Like other Indian and South-East Asian countries, Mumbai suffers from uncontrolled, unplanned development, especially in its northern suburbs. This means poorly designed drainage plans that accommodate a small area but don’t function on a city-wide scale. The city is therefore unequipped to deal with exceptionally strong floods. 

An ambitious plan was commissioned by the Brihanmumbai Municipal Corporation in 1990, meant to overhaul the drainage system but it was rejected for being too costly (6 billion rupee, USD $800 million). It is indeed a huge sum, but is it a necessary cost? A recent paper published in Nature estimates that, under high emissions scenarios, global sea levels could rise by an average 1 to 2 meters by 2100. Combined with a severe downpour, a flood like the one below could hit Mumbai.

Sea Level Rise 2100 Mumbai

Sea level rise projections by 2100 for two scenarios with the amount of rise in meters indicated (mild = 3m; extreme = 5m). Percentage and total population displacement indicated bottom right.

Methodology

Global mean sea level is projected to rise by 2m at the end of this century. However, in order to determine local sea level rise (SLR), one has to take into account local coastal flood levels which could be 2.8m above Mean Higher-High Water (MHHW) at extreme forecasts. These local levels bring variability to the projected SLR from 1m to 6.5m (eg. Rio vs Kolkata).

The SLR scenarios used in this study are based on the forecasts from Climate Central – Coastal Risk Screening Tool  with the following parameters:

Sea level Projection Source: is from two highly cited journals by Kopp et al., estimating SLR mainly due to ocean thermal expansion and ice melt.
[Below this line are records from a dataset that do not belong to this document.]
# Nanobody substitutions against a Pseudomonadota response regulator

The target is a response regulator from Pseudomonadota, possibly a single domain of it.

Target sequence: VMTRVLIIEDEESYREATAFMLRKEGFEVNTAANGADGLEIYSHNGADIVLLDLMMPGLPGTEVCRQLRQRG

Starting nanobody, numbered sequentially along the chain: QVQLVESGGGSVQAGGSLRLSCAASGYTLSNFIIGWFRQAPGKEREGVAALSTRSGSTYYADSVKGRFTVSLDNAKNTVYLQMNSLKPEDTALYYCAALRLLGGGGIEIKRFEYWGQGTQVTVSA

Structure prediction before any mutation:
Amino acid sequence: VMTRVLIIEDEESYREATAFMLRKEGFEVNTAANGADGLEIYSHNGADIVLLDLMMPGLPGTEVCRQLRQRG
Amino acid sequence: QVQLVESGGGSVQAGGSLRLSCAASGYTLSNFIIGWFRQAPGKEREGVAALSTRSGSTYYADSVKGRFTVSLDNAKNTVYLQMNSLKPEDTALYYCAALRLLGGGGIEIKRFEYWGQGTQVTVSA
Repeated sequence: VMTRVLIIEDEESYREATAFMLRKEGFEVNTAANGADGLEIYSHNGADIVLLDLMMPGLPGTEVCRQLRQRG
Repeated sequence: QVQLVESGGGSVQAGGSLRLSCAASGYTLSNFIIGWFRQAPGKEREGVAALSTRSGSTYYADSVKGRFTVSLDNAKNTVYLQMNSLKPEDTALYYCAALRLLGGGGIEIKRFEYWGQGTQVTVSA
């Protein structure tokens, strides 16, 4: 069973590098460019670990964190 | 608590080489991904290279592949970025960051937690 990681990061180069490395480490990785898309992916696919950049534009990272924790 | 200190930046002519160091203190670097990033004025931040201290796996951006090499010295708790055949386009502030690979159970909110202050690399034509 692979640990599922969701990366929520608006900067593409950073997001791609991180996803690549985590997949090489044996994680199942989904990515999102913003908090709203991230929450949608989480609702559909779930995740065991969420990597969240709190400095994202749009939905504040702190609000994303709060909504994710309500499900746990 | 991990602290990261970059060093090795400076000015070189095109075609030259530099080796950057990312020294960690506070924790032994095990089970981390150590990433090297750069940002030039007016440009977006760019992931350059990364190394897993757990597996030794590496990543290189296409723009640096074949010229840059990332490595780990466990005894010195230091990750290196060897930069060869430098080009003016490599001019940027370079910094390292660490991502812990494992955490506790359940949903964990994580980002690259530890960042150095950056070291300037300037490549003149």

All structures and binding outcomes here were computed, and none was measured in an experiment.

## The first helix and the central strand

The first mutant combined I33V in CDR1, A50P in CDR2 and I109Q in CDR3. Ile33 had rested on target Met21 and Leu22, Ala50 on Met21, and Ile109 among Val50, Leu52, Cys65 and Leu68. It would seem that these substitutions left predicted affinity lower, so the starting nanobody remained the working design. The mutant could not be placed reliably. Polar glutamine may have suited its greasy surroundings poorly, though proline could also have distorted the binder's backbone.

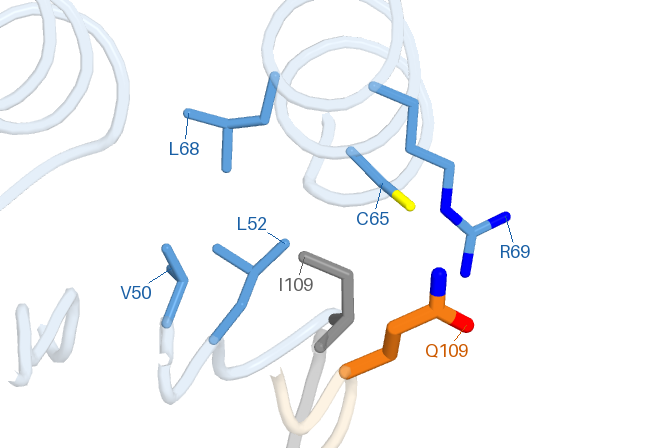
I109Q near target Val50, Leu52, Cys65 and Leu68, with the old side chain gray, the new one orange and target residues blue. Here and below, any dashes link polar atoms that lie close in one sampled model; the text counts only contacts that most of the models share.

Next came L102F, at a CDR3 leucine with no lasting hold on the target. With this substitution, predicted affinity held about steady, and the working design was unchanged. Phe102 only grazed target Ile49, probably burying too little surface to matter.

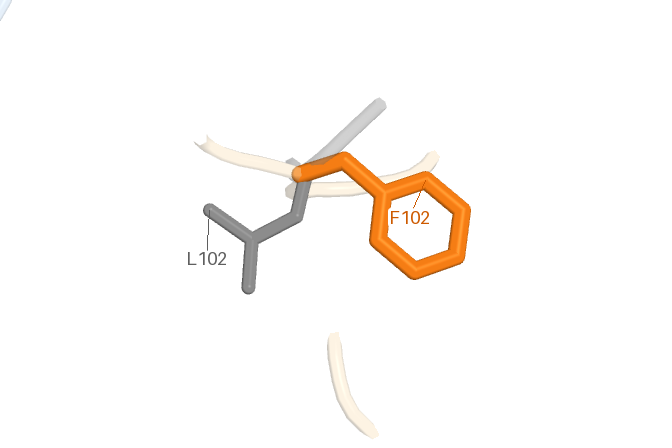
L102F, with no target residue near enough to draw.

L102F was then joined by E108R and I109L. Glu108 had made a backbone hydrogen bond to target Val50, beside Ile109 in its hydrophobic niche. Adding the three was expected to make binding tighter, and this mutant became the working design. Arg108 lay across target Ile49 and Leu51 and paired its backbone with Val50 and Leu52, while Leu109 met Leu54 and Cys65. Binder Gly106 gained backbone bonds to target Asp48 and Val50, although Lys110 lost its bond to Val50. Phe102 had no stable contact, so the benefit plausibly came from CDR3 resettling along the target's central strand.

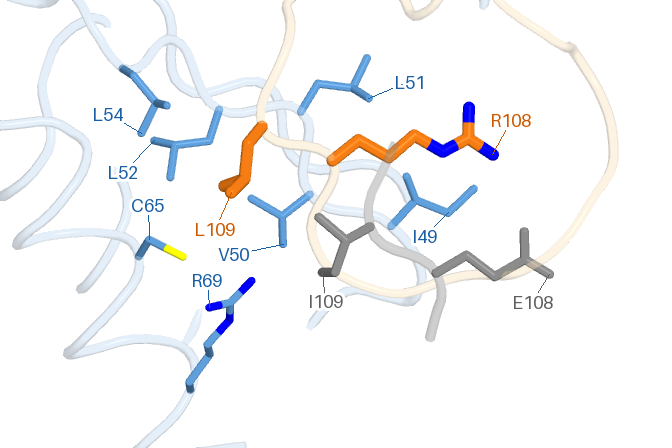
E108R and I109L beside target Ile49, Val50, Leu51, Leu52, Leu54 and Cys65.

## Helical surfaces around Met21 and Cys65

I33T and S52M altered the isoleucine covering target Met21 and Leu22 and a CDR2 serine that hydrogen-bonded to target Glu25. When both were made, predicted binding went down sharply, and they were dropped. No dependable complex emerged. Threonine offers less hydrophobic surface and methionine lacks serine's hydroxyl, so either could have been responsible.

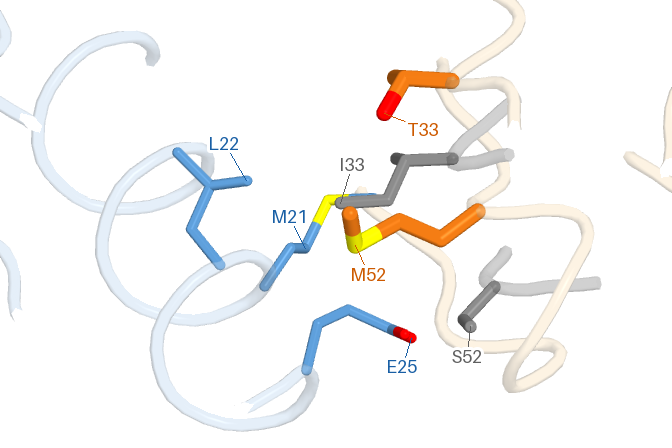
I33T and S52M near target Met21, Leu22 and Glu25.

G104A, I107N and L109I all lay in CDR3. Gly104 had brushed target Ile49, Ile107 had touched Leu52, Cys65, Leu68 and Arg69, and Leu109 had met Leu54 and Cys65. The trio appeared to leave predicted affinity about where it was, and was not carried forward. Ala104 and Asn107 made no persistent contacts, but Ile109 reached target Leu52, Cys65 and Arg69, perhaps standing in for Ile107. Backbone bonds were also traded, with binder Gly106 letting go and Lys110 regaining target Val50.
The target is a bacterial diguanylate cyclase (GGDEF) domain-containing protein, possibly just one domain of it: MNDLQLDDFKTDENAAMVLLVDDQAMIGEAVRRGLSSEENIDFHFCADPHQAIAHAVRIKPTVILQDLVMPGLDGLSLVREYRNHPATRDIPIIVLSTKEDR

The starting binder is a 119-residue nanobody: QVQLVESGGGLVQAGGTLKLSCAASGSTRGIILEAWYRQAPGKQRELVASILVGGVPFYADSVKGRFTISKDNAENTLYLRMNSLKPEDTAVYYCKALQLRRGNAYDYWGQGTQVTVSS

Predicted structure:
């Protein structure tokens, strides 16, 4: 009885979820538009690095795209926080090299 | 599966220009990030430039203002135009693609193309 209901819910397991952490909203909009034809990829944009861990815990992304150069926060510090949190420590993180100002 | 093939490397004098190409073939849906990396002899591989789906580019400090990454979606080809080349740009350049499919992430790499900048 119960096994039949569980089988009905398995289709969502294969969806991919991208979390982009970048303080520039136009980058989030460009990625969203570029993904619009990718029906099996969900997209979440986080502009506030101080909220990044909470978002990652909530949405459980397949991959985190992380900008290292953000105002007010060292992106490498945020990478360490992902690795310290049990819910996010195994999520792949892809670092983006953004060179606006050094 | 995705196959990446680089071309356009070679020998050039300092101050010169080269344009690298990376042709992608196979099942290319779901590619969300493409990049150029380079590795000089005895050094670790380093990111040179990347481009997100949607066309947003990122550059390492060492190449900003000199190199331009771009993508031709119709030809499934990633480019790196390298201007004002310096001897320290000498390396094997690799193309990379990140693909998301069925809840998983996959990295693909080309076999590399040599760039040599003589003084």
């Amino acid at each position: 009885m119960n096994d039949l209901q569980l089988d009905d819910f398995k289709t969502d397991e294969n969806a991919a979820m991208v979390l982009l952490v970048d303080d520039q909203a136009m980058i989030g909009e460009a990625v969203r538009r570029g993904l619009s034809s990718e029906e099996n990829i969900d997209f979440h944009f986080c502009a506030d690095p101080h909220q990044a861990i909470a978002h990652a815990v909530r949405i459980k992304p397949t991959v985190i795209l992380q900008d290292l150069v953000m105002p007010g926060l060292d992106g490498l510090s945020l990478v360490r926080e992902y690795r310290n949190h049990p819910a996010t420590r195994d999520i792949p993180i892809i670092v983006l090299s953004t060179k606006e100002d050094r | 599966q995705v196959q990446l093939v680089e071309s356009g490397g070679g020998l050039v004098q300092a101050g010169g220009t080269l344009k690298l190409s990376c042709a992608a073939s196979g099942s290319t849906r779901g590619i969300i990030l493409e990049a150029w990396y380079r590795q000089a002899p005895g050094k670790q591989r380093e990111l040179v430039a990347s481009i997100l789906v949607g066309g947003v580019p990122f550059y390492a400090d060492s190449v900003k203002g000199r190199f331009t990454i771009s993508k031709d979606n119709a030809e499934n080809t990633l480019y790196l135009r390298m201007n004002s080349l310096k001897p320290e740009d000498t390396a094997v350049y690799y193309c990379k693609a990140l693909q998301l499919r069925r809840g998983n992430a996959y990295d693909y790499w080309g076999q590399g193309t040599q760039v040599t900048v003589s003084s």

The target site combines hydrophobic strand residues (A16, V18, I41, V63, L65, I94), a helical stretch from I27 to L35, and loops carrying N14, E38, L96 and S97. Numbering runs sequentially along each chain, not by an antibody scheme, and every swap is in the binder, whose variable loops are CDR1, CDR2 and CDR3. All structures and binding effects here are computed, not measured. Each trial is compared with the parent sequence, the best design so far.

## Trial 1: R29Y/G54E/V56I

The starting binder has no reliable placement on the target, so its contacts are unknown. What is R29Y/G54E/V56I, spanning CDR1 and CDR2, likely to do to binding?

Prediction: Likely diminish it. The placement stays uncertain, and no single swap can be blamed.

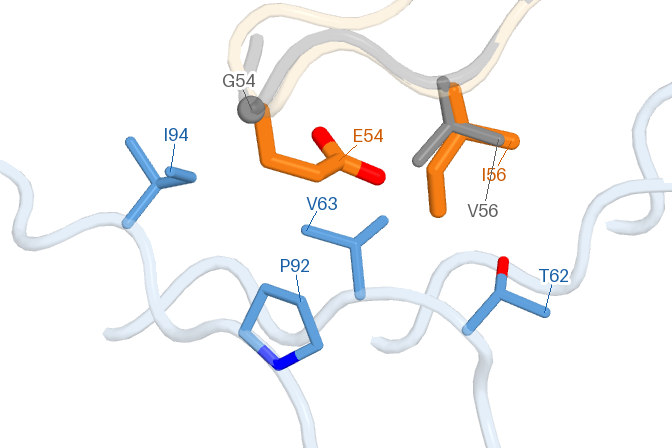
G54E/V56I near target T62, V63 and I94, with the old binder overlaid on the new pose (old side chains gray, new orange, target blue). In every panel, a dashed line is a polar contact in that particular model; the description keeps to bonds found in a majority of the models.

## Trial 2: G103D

The mid-range scenario projected 0.5-1.2m of SLR based on different representative concentration pathways (RCP) defined by the IPCC. While the pessimistic scenario added more mechanisms of ice-sheet melting, estimating SLR at 1m-2.5m in 2100, with projection of 10m SLR at 2300.

Coastal Flooding: More frequent coastal flooding is a direct impact of sea-level rise. Based on the Global tides and surge reanalysis by Muis et al., (2016), it is estimated that the extreme coastal water level could be from 0.2 – 2.8m over mean level. While in extreme cases like China and the Netherlands it could experience 5-10m of extreme sea levels. Here, the coastal local flood level is added on top of the projected SLR.

Pollution Scenario: allows to choose the RCP, the greenhouse gas concentration trajectory defined by the IPCC.  The mild level is based on RCP4.5, of 2°C temperature rise; while Extreme level is based on RCP 8.5, of 4°C temperature rise.

Luck: applies to the the baseline SLR, defined in the “Sea level projection” section, upon which we add flooding. “Mild” refers to the mid-range scenario of 0.5-1.2m, and “extreme” to the pessimistic scenario of 1-2.5m. We used the high-end value of each scenario (mild = 1m; extreme = 2.5m).